Items from a data source

Segment Open

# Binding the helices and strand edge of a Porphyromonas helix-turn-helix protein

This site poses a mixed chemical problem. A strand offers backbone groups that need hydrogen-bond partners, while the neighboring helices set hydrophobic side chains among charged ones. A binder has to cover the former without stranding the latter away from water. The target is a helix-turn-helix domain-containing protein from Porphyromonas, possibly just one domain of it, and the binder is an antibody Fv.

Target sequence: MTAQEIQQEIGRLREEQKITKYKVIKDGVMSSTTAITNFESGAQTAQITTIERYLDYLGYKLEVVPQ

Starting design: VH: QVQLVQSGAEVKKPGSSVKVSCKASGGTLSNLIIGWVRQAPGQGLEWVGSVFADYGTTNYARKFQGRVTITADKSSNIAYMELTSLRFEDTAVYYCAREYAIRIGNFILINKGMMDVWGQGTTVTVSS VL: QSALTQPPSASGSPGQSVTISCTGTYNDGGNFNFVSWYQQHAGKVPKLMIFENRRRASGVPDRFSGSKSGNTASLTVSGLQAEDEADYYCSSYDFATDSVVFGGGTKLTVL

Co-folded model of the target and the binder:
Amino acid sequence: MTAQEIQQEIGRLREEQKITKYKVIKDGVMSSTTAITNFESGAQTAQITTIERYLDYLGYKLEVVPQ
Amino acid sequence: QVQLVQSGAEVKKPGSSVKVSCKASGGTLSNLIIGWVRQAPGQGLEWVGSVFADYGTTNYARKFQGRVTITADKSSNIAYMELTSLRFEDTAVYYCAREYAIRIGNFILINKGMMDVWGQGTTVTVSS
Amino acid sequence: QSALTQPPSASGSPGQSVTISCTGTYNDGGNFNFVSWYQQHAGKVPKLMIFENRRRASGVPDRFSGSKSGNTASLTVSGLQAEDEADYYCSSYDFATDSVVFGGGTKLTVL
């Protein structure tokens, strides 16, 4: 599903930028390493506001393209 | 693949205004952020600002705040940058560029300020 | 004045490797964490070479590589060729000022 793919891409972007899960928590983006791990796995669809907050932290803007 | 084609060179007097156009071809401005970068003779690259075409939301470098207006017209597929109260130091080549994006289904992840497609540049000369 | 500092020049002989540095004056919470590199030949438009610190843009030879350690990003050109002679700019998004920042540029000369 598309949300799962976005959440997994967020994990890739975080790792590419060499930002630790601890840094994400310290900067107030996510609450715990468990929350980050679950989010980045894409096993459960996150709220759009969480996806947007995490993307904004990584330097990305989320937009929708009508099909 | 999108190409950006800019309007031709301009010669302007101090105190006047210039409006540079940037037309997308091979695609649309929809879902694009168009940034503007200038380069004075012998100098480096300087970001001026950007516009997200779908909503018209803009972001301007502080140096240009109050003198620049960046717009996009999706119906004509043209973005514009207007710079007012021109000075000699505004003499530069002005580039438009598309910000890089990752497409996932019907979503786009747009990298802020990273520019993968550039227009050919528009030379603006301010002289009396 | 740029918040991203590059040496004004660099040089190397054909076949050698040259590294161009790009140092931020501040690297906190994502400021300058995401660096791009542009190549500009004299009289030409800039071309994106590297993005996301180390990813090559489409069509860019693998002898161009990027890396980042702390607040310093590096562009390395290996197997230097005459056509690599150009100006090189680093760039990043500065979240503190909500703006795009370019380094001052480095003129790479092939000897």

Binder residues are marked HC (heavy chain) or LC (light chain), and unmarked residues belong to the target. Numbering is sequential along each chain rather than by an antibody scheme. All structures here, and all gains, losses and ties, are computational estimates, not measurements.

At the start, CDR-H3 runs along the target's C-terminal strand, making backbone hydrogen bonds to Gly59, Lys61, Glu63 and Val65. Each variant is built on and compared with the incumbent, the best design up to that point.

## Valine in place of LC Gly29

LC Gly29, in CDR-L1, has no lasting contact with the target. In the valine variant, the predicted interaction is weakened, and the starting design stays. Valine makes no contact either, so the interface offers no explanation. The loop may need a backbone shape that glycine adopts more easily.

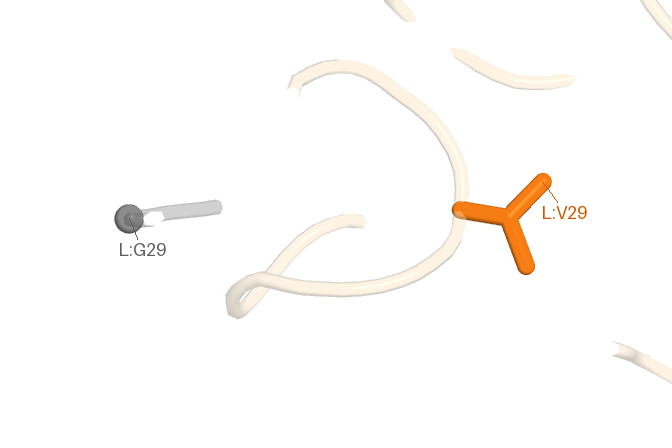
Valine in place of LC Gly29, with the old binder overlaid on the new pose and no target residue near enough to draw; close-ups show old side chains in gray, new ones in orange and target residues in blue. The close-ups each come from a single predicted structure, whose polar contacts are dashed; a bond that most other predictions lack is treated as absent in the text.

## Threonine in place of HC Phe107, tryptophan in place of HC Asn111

Segment Closed
Segment Open

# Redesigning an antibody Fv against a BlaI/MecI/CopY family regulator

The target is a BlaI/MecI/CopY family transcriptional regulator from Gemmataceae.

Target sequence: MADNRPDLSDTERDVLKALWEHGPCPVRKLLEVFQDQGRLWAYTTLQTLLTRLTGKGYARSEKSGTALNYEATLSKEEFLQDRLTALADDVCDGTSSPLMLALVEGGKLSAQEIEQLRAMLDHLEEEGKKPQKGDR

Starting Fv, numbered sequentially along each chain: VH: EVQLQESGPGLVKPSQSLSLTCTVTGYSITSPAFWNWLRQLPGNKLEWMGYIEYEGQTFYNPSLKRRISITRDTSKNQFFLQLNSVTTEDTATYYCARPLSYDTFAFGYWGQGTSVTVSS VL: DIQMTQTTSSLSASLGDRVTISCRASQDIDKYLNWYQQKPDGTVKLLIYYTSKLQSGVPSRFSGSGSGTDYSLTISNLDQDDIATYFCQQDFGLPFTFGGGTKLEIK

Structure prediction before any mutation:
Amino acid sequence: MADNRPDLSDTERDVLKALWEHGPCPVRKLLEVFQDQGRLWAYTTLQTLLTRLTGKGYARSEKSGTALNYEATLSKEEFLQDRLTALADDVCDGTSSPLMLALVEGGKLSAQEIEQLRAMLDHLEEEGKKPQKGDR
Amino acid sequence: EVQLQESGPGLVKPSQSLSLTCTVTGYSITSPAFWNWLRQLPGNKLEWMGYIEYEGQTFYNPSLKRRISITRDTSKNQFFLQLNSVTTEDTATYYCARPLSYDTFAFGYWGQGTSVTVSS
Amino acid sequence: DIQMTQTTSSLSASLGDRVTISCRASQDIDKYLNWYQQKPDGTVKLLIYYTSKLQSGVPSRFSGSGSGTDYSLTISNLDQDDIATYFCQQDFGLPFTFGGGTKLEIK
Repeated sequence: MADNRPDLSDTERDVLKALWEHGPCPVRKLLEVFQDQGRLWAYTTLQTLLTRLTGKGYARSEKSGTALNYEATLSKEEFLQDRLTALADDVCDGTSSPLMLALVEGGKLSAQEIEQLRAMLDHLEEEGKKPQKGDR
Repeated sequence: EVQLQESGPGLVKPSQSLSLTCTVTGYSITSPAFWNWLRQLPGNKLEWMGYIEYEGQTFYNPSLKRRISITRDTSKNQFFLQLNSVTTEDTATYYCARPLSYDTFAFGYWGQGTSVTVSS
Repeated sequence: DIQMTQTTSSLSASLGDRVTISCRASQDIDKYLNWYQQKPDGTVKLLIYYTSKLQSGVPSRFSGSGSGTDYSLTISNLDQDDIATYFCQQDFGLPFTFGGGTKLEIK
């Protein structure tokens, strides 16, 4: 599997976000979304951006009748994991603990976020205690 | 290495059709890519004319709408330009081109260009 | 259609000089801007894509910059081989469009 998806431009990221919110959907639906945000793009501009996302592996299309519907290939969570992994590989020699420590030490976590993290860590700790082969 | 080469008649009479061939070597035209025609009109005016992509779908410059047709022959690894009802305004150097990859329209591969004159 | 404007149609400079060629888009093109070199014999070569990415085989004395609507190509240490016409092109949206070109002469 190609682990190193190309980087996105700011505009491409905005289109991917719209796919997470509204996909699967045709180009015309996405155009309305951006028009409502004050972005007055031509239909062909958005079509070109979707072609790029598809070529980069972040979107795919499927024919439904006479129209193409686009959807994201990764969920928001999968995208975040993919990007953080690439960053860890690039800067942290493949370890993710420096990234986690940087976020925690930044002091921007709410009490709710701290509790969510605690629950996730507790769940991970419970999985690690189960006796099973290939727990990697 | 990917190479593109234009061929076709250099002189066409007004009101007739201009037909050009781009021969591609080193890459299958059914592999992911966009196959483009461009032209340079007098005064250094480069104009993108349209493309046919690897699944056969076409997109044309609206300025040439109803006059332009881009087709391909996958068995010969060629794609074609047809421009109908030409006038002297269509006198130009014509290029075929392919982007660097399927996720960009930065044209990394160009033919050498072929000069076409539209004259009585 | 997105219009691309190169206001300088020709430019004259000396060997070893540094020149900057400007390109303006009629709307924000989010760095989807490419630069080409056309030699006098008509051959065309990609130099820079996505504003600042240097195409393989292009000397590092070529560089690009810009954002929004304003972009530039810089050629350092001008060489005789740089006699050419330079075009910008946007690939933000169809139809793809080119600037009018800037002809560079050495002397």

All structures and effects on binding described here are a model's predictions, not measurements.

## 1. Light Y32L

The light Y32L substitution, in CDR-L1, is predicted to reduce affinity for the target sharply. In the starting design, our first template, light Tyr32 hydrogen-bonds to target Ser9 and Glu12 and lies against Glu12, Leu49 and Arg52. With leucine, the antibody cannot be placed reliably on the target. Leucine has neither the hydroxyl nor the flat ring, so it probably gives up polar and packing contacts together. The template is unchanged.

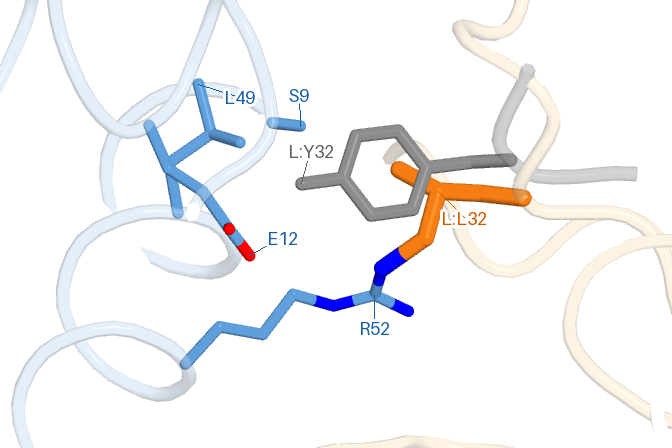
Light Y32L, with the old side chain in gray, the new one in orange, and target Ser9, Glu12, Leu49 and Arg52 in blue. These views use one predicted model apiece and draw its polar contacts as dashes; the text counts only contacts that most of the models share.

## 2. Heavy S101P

Segment Closed

Problem details. Report, for the data above, every line in which the string "antibody" appears.

Result for this exercise.
This site poses a mixed chemical problem. A strand offers backbone groups that need hydrogen-bond partners, while the neighboring helices set hydrophobic side chains among charged ones. A binder has to cover the former without stranding the latter away from water. The target is a helix-turn-helix domain-containing protein from Porphyromonas, possibly just one domain of it, and the binder is an antibody Fv.
Binder residues are marked HC (heavy chain) or LC (light chain), and unmarked residues belong to the target. Numbering is sequential along each chain rather than by an antibody scheme. All structures here, and all gains, losses and ties, are computational estimates, not measurements.
# Redesigning an antibody Fv against a BlaI/MecI/CopY family regulator
The light Y32L substitution, in CDR-L1, is predicted to reduce affinity for the target sharply. In the starting design, our first template, light Tyr32 hydrogen-bonds to target Ser9 and Glu12 and lies against Glu12, Leu49 and Arg52. With leucine, the antibody cannot be placed reliably on the target. Leucine has neither the hydroxyl nor the flat ring, so it probably gives up polar and packing contacts together. The template is unchanged.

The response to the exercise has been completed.